Portrait
Des transitions plurielles et à plusieurs
Directrice de l’agence locale de l’énergie et du climat de Bretagne sud (Aloen), Marie-Laure Lamy s’applique à tester des solutions qui remettent l’humain au cœur “des” transitions.
« Tout seul, on va plus vite. Ensemble, on va plus loin. » Marie-Laure Lamy a fait sien ce proverbe et s’en inspire pour mener à bien sa mission de directrice de l’agence locale de l’énergie et du climat de Bretagne sud (Aloen). C’est donc tout naturellement qu’en prenant ses fonctions en octobre 2010, elle met l’agence sur les rails pour la création d’une boucle énergétique locale… humaine. « Il s’agissait de répondre à un appel à projets de la Région Bretagne sur le sujet et notre particularité a été de nous concentrer sur l’humain plutôt que sur la technologie », retrace Marie-Laure Lamy. L’agence, qui à l’époque ne compte que trois salariés, fédère ainsi un réseau d’acteurs : collectivités, entreprises, associations, gestionnaires de réseau, chercheurs… Des pionniers, avec des intérêts différents, mais qui convergent tous sur un point : la nécessité d’une transition énergétique. Au cours des trois ans de ce travail en boucle, de nombreuses idées émergent, certaines mises en œuvre par Aloen, qui s’agrandit au fil des projets : de 5, à 8, puis 12 et enfin 17 salariés. « Entre 2010 et fin 2018, nous avons vraiment vécu la re-territorialisation des questions énergétiques, détaille la directrice. Les financeurs suivaient nos idées, nous n’étions pas dans le concurrentiel ou dans la rentabilité, mais dans le défrichage, et cela a été passionnant. »

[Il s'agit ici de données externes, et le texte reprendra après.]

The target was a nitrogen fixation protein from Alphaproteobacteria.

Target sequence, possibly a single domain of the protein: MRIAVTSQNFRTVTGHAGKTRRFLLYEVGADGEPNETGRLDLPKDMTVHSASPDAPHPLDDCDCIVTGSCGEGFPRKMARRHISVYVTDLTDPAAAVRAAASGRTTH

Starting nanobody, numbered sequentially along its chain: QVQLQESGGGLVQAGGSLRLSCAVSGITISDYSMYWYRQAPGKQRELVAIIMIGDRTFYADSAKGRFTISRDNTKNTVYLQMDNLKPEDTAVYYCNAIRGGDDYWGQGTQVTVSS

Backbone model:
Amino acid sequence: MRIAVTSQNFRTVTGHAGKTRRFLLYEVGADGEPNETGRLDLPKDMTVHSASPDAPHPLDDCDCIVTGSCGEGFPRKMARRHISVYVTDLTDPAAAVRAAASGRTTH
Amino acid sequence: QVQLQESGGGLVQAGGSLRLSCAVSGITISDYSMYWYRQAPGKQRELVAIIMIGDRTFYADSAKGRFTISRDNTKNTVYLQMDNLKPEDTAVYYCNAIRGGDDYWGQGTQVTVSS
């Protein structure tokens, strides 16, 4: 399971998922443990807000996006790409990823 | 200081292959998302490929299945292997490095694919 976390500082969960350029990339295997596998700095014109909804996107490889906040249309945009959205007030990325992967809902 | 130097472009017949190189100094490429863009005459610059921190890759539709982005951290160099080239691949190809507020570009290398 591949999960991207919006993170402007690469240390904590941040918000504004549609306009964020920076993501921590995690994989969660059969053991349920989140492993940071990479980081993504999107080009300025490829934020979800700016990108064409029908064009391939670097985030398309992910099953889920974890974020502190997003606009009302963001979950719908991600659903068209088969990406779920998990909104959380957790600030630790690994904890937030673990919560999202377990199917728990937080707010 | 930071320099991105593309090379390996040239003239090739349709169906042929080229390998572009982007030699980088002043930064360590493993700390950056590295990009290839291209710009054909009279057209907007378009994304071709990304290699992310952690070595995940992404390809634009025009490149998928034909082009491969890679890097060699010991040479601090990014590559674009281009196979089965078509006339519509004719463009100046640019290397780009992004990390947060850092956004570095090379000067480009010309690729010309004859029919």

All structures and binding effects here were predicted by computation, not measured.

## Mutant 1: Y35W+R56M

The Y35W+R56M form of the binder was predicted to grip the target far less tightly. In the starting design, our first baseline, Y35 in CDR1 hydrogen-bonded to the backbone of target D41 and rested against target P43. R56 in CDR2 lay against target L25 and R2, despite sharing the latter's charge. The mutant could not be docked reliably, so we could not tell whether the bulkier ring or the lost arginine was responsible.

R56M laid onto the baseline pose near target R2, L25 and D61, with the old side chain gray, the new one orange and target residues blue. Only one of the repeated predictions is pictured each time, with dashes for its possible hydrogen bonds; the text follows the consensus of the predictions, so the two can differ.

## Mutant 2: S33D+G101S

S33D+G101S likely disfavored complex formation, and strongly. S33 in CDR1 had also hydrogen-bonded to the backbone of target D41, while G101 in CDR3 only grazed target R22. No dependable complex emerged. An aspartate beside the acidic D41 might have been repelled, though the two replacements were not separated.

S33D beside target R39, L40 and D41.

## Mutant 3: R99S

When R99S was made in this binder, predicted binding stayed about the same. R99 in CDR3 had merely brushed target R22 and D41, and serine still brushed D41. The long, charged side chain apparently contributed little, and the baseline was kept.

Faire “avec” et non “pour”
C’est ainsi qu’est née la mission d’accompagnement des entreprises sur le territoire : une sorte de point info énergie 2.0 qui cherche à les impliquer dans la rénovation énergétique. Ou encore le projet Solenn, un démonstrateur de réseau énergétique communiquant, coordonné par Enedis. Fidèle à ses convictions, la directrice s’est attachée à la dimension humaine et pas seulement technologique du projet : 600 familles ont été accompagnées par Aloen, en partenariat avec des chercheurs en sciences humaines et sociales de l’université de Bretagne-sud, pour étudier les meilleures méthodes menant aux changements d’usage. Marie-Laure Lamy a tiré de cette expérience de précieux enseignements qu’elle résume en quelques formules choc : « Il faut arrêter de faire pour, il faut faire avec. » Ou encore : « Un des grands leviers du changement d’usage, c’est le plaisir qu’on obtient à adopter de nouvelles pratiques. » Et pour que ce plaisir existe, la directrice insiste aussi sur la déculpabilisation : « Par exemple, j’essaie de sauver la planète et pourtant, je suis fumeuse ! C’est très paradoxal, mais personne n’est parfait. » Pour elle, viser la perfection risque plutôt de mener au découragement. Elle préfère donc aller chercher les bonnes pratiques chez chacun, miser sur l’émulation du collectif et avancer petit à petit.
Changer d’indicateurs
Ensemble, bien sûr, mais aussi sur tous les fronts. Car, ajoute-t-elle, « la transition énergétique n’a pas de sens, isolée. Elle doit être plurielle : agricole, alimentaire, sociale, numérique, économique et énergétique. » C’est à ce prix qu’il sera possible de construire un autre modèle de société, « un qui fait envie ». Et pour y arriver, il faut penser local… et donc disposer de financements à cette échelle. Marie-Laure Lamy milite pour que la contribution énergie soit réévaluée et affectée aux territoires pour leurs transitions plurielles. « Le problème, c’est que j’ai l’impression que les politiques actuels ne font pas confiance aux organismes à but non lucratif », regrette-t-elle. Résultat : les financements se font plus rares et la directrice en vient même à s’interroger sur la pérennité de son agence. Son alternative? Faire appel au mécénat… mais pour attirer les financeurs, il faut pouvoir leur montrer l’utilité des actions menées. « Or celle-ci ne se mesure pas selon les valeurs du capitalisme, précise Marie-Laure Lamy, titulaire notamment d’un DEA d’histoire de la pensée économique. Il nous faut donc trouver d’autres indicateurs, qui révèlent vraiment l’utilité sociale de nos actions. » Tout un chantier… qu’Aloen compte bien mener, là encore, à plusieurs.